Bref, là où les étudiants médecins savent précisément ce qu’ils doivent faire pour travailler et comment le faire (apprendre leurs contenus de cours et tester leurs connaissances à partir des annales d’examen), leurs homologues sociologues restent souvent dans l’expectative, dans l’incertitude et dans le vague quant à la nature des tâches intellectuelles qu’ils doivent réaliser et peut-être surtout quant à la manière de les réaliser. Tout se passe parfois comme si ces étudiants étaient déconcertés par le caractère relativement “impalpable” ou “intangible” du savoir sociologique qui, tel qu’il est enseigné à l’université Lyon 2, s’offre davantage à la connaissance sous la forme d’un ensemble de postures scientifiques, d’acquis d’intelligibilité et de principes de connaissance que sous la forme de contenus systématiques, définis et intégrés.
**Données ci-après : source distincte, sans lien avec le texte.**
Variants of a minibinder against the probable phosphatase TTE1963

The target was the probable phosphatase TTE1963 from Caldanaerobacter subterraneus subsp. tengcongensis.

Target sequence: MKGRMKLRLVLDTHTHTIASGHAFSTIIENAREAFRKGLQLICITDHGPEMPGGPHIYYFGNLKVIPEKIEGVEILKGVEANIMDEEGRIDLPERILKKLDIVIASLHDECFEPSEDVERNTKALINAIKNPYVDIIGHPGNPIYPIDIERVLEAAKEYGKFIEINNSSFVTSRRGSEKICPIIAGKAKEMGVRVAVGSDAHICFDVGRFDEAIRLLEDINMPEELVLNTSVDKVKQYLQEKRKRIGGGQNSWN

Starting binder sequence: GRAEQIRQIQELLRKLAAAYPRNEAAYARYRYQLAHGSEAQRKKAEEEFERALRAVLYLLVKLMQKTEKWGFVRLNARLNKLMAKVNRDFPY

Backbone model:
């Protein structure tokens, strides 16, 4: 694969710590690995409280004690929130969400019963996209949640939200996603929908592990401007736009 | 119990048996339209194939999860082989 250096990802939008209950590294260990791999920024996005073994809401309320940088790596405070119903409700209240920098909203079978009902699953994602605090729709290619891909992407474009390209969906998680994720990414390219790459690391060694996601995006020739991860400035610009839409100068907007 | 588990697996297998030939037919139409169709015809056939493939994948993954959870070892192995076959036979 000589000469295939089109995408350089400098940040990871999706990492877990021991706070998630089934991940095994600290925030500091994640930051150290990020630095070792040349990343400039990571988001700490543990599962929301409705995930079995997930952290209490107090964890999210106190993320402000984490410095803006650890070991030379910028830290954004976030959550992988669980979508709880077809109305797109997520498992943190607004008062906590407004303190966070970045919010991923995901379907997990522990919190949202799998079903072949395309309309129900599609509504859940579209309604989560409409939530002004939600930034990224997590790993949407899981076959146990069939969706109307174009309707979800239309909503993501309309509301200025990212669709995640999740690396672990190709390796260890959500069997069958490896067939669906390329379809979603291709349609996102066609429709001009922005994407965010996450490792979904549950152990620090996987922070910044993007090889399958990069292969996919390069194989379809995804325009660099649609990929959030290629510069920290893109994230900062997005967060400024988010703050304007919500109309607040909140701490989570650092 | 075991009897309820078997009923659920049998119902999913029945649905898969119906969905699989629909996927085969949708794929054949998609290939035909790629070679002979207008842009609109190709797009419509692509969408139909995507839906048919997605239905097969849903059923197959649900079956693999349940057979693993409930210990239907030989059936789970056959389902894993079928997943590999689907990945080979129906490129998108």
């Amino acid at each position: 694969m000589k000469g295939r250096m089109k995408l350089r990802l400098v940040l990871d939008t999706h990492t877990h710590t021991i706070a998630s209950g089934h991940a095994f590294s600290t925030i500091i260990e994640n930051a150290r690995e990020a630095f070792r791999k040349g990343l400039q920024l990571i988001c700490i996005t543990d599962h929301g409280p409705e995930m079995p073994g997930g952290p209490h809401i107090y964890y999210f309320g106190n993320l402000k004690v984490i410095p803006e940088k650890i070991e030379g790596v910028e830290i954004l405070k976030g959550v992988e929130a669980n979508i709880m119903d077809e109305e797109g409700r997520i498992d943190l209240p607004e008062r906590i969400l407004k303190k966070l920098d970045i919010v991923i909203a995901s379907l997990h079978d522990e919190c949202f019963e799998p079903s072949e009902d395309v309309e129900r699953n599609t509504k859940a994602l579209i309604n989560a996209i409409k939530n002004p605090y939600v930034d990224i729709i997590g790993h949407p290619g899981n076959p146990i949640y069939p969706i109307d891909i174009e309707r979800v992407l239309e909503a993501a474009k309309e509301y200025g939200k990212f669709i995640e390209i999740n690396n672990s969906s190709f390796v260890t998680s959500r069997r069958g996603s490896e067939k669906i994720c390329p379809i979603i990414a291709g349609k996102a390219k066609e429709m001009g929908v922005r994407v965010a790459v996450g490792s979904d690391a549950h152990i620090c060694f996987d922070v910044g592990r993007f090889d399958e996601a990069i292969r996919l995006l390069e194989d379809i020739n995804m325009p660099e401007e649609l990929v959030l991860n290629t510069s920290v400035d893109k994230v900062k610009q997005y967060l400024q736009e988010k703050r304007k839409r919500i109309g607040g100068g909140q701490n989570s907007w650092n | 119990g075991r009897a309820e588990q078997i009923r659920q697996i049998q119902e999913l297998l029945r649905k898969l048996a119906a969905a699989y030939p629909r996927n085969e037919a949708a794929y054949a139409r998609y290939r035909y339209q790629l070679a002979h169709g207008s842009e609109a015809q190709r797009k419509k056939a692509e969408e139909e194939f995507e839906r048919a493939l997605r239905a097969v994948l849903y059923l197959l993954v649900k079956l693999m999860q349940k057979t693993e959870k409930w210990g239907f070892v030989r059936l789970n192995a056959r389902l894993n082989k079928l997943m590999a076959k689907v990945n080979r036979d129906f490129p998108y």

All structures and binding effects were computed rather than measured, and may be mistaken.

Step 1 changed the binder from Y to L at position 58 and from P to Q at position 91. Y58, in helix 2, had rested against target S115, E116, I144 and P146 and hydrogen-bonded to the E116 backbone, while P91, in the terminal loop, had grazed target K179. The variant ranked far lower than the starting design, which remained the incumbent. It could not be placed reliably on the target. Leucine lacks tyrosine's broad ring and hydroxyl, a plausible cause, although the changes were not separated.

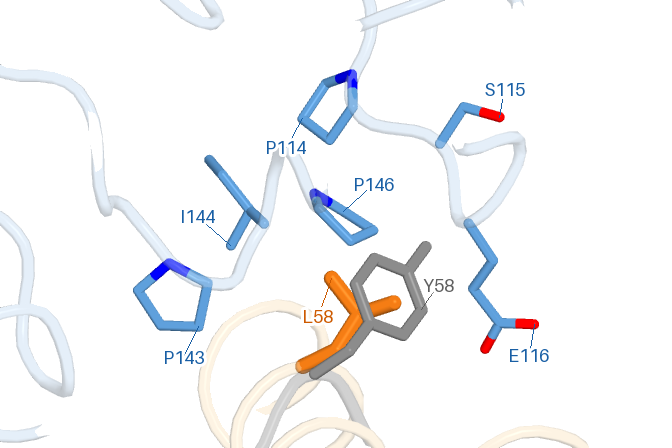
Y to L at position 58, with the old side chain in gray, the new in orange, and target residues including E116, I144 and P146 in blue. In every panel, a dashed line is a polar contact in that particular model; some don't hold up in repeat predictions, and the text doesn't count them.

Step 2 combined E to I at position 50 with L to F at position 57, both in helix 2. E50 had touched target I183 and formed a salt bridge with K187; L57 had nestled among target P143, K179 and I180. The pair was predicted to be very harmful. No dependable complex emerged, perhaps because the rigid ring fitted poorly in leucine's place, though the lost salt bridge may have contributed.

Au lycée, le travail reposait davantage sur l’apprentissage de contenus existants, de savoirs établis et délimités... Des choses précises et concrètes étaient à savoir, à apprendre, à travailler, et données comme telles par les enseignants et par les programmes d’études (contenus de cours, manuels, etc.), même s’il conviendrait sans nul doute de nuancer un tant soit peu ce propos à l’égard de matières comme le français ou la philosophie par exemple. Mais la sociologie dont l’apprentissage suppose la réalisation d’un travail d’appropriation et de réinvestissement de schémas interprétatifs, de raisonnements conceptuels et d’habitudes méthodologiques plus ou moins disparates, et non de contenus tout entier intégrés et constitués, recouvre, dans une certaine mesure, pour les étudiants, un caractère à la fois plus diffus, plus énigmatique, plus mystérieux.
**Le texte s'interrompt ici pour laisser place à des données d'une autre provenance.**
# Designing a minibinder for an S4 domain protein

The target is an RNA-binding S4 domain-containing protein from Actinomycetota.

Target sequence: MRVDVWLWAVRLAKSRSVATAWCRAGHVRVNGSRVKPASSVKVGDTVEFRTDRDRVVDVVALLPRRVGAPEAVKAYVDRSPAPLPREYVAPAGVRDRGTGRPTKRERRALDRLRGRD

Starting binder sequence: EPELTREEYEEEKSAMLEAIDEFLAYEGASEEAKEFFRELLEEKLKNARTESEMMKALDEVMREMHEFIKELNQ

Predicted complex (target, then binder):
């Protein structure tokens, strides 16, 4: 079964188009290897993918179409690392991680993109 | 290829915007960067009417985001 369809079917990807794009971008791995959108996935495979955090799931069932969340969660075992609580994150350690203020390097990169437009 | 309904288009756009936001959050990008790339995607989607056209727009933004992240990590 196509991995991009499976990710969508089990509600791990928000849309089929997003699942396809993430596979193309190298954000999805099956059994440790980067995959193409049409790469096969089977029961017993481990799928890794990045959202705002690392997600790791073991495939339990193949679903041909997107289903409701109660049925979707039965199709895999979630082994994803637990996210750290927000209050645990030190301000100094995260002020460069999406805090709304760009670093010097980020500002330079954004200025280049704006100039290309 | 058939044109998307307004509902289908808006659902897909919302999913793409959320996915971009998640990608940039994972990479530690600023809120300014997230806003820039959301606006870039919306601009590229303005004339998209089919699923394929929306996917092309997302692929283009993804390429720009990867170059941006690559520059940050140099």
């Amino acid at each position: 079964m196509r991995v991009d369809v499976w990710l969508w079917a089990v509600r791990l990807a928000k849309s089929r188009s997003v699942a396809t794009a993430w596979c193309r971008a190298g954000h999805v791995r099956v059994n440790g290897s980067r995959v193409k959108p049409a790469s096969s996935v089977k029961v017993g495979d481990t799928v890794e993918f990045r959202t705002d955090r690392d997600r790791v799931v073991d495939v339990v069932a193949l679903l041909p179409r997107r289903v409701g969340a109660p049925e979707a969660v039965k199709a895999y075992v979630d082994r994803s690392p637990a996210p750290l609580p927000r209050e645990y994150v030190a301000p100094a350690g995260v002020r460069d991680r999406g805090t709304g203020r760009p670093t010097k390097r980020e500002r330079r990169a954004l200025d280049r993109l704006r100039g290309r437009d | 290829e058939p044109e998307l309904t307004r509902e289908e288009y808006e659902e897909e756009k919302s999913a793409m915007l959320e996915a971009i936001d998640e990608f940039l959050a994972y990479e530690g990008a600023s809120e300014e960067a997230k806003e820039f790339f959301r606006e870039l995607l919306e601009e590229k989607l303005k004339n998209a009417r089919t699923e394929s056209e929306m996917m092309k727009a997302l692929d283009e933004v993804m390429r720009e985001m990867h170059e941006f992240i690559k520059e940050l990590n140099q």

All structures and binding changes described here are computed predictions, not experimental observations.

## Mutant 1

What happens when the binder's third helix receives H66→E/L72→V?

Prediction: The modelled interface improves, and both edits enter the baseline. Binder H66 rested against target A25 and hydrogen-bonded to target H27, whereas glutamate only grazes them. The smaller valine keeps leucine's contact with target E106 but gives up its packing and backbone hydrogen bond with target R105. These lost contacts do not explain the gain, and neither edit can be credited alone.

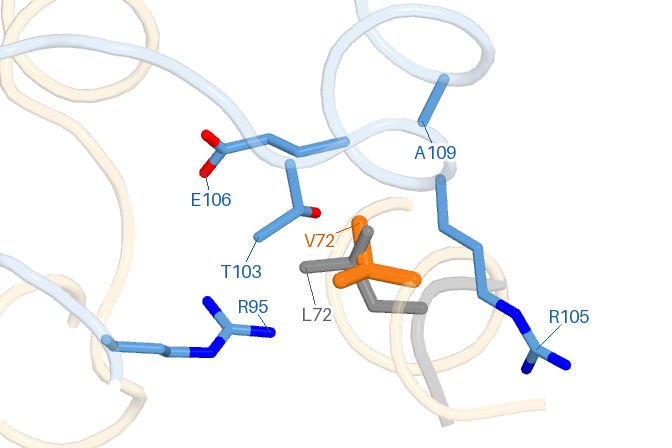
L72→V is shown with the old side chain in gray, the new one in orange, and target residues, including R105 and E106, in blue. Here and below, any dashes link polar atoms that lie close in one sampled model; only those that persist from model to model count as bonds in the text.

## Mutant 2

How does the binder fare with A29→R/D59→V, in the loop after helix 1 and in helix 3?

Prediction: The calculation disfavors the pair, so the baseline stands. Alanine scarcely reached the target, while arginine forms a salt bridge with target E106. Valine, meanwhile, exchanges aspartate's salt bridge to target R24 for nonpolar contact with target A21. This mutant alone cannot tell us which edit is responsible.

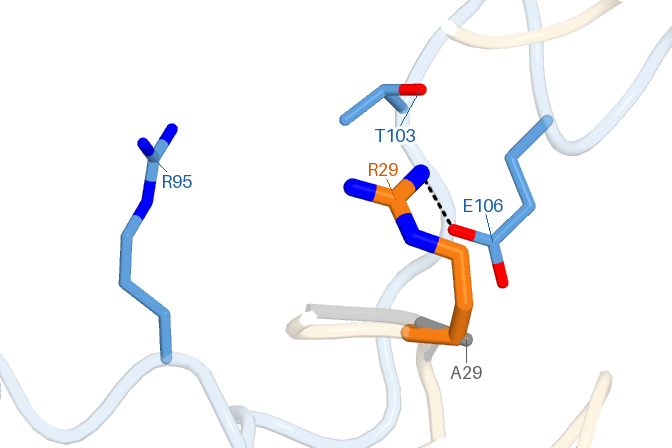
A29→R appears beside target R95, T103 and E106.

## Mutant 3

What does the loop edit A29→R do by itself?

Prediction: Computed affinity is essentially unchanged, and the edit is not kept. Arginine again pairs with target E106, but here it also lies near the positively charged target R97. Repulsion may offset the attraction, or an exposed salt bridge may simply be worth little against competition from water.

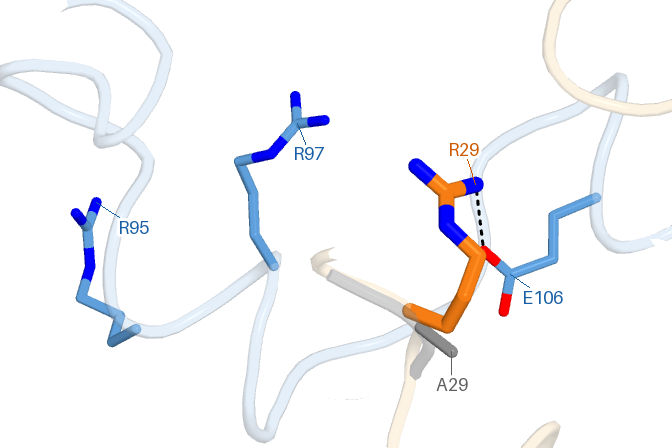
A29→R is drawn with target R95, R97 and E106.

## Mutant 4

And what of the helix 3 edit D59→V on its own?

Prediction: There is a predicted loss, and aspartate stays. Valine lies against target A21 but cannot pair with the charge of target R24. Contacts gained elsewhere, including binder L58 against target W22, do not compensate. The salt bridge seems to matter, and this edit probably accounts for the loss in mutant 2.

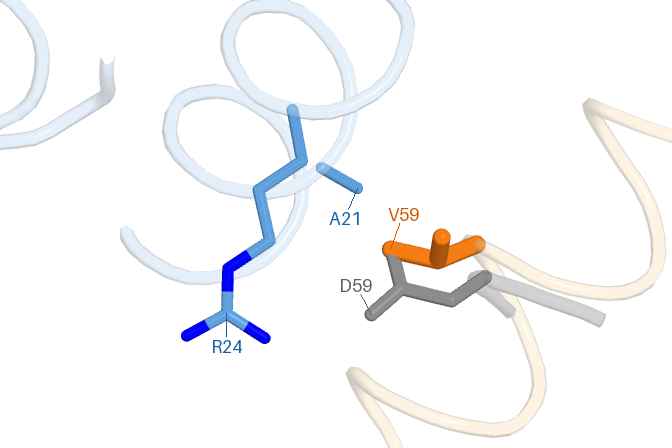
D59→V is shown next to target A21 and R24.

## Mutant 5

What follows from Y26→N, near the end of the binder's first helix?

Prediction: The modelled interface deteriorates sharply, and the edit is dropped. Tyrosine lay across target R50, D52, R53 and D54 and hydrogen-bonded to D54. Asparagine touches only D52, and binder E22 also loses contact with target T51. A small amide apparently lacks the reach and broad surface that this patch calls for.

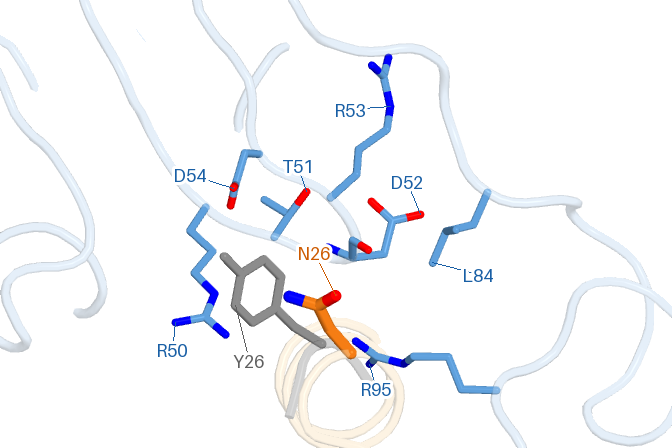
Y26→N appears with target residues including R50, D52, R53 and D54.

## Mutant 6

Comme en témoignent parfois certaines réflexions désabusées, formulées à l’adresse des enseignants (« j’arrive pas à comprendre en quoi ça consiste la sociologie », « j’ai toujours pas compris ce que c’est qu’une problématique, personne n’arrive à m’expliquer clairement », « mais les sociologues, ce qu’ils disent, c’est leur point de vue non ? », etc.), ces étudiants éprouvent régulièrement des difficultés à comprendre la nature des objectifs qui président à leurs apprentissages, ce qu’ils doivent faire en matière de travail personnel et comment ils doivent s’y prendre.

Notes
359.

C’est d’ailleurs le type de constats qu’établissaient Christian Baudelot et al. : « Dans l’ensemble, (...) c’est l’hypothèse de régulation qui est la bonne. Au total, un étudiant d’origine populaire en médecine ressemble davantage à un étudiant bourgeois en médecine qu’à un littéraire, quelle que soit son origine. Il en va de même pour les étudiants bourgeois orientés en lettres ou en sciences : l’homogénéité par les filières prime et, de loin, les hétérogénéités liées à l’origine de classe », in BAUDELOT C., BENOLIEL R., CUKROWICZ H., ESTABLET R., Les Étudiants, l’emploi, la crise, Paris, PCM, 1981, pp.106-107.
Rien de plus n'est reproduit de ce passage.